Likewise, Fortescue’s (-5.2%) share price took a breather on Thursday after the 123% run it had in FY-19. It has run slightly ahead of the 50% increase in prices over FY-19. While it would be crass to call the recent price spike good fortune, it has allowed the company’s net debt levels to shrink by a third to $2.1 billion, despite its dividend and franking credit purge earlier this year.
It was business as usual at Macquarie Group (+2.5%). Its presentation this week began by outlining its risk culture and conduct (not that it need to, being the only big bank to come out of the Royal Commission unscathed) and ended with highly regarded CEO Shemara Wikramanayake reaffirmed the group's guidance for FY-20, which is expected to be down slightly in FY-19.
Kogan (-5.4%) continued to collect customers on its march towards becoming all things to everyone.
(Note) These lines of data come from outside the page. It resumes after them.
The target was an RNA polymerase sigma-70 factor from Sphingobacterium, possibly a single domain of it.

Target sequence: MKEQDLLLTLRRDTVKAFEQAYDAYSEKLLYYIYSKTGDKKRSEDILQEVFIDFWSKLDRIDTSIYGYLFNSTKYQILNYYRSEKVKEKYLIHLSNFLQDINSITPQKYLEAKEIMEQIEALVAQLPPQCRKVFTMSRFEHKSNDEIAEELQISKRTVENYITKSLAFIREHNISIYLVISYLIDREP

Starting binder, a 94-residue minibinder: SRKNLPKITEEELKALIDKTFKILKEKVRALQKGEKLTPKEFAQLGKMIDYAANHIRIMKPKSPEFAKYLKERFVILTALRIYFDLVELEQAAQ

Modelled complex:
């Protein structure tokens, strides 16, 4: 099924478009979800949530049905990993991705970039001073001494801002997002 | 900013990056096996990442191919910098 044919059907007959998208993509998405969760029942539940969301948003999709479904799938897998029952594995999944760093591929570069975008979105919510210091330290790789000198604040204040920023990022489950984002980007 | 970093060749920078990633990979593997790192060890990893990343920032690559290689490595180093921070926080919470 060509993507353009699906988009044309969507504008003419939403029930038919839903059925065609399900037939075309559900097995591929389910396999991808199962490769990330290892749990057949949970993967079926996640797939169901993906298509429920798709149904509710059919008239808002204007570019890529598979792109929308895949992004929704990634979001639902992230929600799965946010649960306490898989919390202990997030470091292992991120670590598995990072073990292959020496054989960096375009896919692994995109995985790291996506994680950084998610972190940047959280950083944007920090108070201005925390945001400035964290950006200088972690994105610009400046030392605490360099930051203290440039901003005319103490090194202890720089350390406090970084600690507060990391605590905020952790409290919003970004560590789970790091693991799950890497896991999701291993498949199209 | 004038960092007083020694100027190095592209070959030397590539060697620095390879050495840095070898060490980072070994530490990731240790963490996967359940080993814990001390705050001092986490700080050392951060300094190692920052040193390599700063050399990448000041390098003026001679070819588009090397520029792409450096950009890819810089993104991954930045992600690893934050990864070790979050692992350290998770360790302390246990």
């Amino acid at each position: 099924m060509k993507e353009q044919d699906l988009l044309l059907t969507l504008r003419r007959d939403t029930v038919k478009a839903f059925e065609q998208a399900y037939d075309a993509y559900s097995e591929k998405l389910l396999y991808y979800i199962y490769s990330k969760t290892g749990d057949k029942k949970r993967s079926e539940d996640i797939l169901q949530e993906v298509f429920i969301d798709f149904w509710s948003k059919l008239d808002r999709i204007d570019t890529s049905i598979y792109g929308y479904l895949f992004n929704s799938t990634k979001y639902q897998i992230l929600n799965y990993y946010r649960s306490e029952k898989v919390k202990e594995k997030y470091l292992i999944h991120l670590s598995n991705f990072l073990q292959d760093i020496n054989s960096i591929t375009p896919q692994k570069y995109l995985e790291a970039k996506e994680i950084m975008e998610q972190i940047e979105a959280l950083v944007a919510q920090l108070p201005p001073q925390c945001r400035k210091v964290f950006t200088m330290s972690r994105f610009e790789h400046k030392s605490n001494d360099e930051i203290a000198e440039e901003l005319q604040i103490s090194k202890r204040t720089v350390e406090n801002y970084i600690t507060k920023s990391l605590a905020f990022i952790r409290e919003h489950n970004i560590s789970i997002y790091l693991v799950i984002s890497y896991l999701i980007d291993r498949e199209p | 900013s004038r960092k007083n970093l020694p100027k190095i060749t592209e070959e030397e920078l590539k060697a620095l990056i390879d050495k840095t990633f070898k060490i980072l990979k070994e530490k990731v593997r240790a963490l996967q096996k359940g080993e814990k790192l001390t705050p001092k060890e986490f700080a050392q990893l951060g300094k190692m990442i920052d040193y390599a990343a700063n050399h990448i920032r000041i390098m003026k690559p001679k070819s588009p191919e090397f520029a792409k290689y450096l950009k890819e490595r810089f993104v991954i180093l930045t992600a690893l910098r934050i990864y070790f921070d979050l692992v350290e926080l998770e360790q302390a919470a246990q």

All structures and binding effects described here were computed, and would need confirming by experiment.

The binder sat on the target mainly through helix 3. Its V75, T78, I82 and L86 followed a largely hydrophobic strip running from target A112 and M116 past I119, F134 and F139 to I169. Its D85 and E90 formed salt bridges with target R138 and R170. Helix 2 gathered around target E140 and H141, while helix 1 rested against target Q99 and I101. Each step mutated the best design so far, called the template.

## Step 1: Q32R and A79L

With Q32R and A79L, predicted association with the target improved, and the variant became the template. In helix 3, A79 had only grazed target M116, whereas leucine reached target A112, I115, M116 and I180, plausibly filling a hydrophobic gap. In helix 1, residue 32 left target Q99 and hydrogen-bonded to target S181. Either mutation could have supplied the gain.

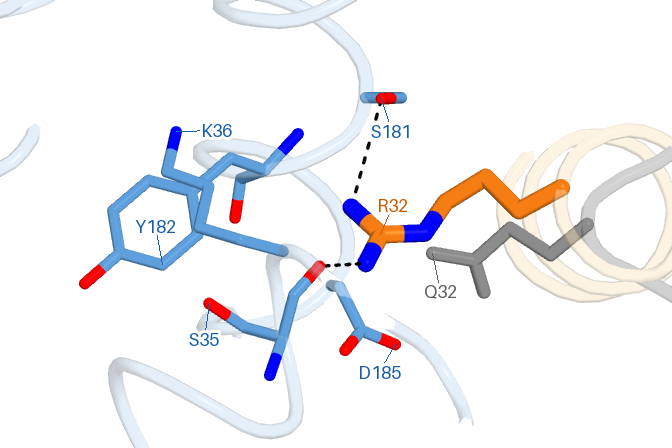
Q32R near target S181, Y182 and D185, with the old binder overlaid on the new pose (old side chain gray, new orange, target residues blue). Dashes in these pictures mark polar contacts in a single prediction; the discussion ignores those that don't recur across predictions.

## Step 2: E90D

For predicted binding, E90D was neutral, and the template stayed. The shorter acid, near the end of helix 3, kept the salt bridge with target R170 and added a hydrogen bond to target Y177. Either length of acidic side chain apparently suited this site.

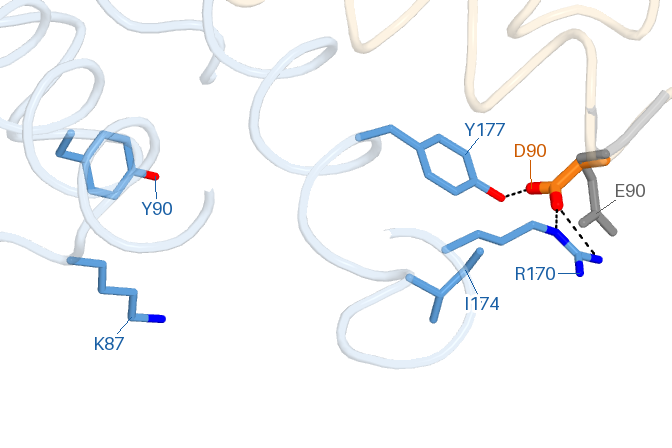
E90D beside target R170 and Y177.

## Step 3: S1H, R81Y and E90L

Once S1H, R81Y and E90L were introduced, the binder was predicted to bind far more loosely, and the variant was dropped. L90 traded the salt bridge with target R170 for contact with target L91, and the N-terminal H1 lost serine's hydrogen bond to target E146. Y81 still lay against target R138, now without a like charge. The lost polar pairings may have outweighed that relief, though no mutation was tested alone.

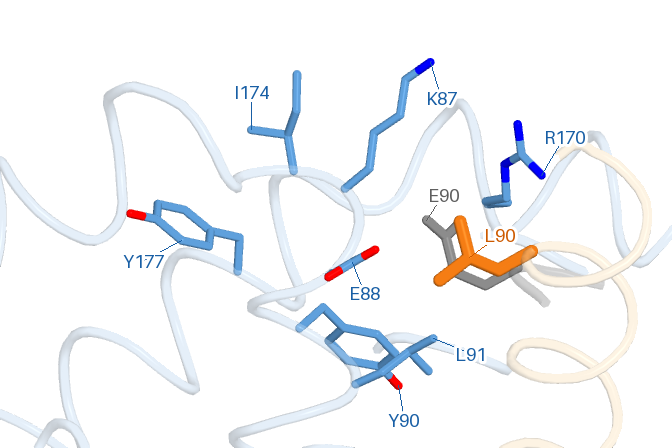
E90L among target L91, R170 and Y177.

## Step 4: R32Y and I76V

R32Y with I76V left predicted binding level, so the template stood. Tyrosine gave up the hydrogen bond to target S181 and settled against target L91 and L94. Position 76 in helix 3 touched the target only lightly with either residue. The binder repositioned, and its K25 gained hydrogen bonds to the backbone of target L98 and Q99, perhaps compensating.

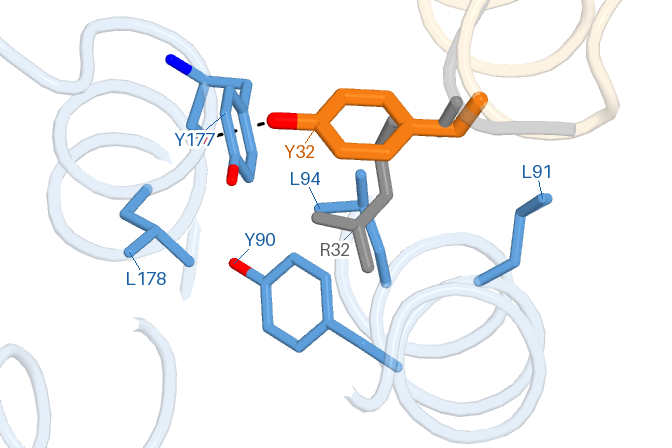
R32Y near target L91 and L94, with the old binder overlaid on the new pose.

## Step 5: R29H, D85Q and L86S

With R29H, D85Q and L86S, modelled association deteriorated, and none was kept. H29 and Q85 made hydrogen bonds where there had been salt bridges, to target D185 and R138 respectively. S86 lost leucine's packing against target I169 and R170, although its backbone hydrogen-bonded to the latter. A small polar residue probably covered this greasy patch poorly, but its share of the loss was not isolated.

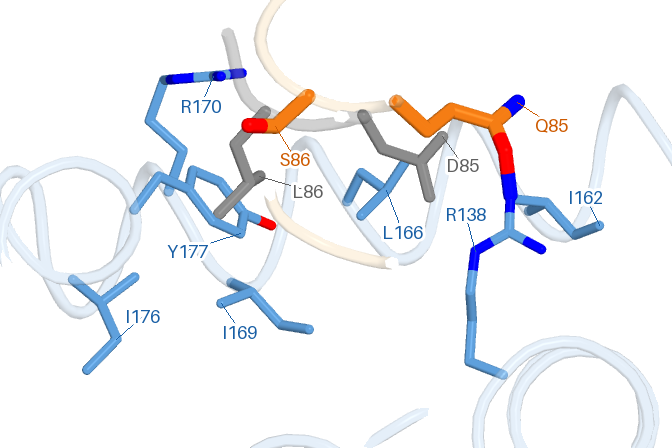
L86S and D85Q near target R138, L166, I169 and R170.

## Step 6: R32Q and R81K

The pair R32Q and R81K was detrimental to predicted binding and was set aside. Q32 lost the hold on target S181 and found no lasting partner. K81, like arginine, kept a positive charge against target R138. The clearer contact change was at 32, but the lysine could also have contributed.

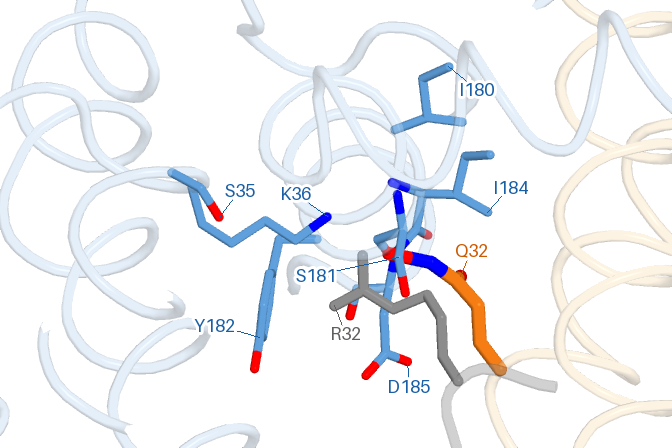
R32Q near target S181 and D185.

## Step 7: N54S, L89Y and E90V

The headline numbers: active customers are up 24.4% year-on-year, exclusive brand revenues were up more than 30% in 2HFY-19 vs 2HFY-18, gross transaction value was more than 9% comparing 2HFY-19 to 2HFY-18. After a brief rally, it ended this week down. This might have something to do with the fact it is trading at a forward P/E of 23 vs JB-Hifi’s 14.
Buy-now pay later providers continued to clamber for retailers, with FlexiGroup (+7.0%) adding 2000 locations since May to its humm buy-now pay later platform. Not to be outdone, competitor Splitit (+27%) continues to marks its territory in Asia, adding more than 2000 online merchants in through a partnership with GHL ePayments.
Gold producer Regis Resources (-10.9%) posted a solid June quarter update, with production slightly above analyst estimates, however, it revealed costs were up circa 17% (All-in Sustaining Cost), with higher mining contractor costs and slightly lower grades.
It looks as if CEO Francesco Ferrari is hoping to shrink AMP (+2.2%) to greatness, with rumours that the company will let go of up to half of its advisers. Meanwhile, AMP’s general counsel of Australian Wealth Management Lucinda McCann served her notice at the company. The lawyer is moving to greener pastures at the prudential regulator APRA. That’s right, from AMP to APRA. Reassuringly, any potential conflicts of interest will be managed by ensuring Ms McCann does not handle any issues involving AMP for a whole 12 months. Last week’s scathing Capability Review is no doubt already collecting dust at the bottom of the regulator’s drawer.
Meanwhile, IOOF’s (+12.2%) financial advice business surprised, with inflows of $432m over the June quarter. The group overall saw inflows of approximately $800m over the quarter. This is in spite of five of its directors and executives being on the road to disqualification due to their poor showing at the Royal Commission.
Lastly, Magellan’s (+5.9%) Hamish Douglas was all smiles talking to the media at his local McDonald’s, as his Magellan Fund hit a price of $60/share this week. The fund’s share price has almost tripled since December last year, after funds under management increased by almost $17 billion or circa 22%. While this growth has largely been on the back of strong investment performance, its current share price is looking rather bloated.
Note: Price changes represent performance for the week to market close on Thursday afternoon.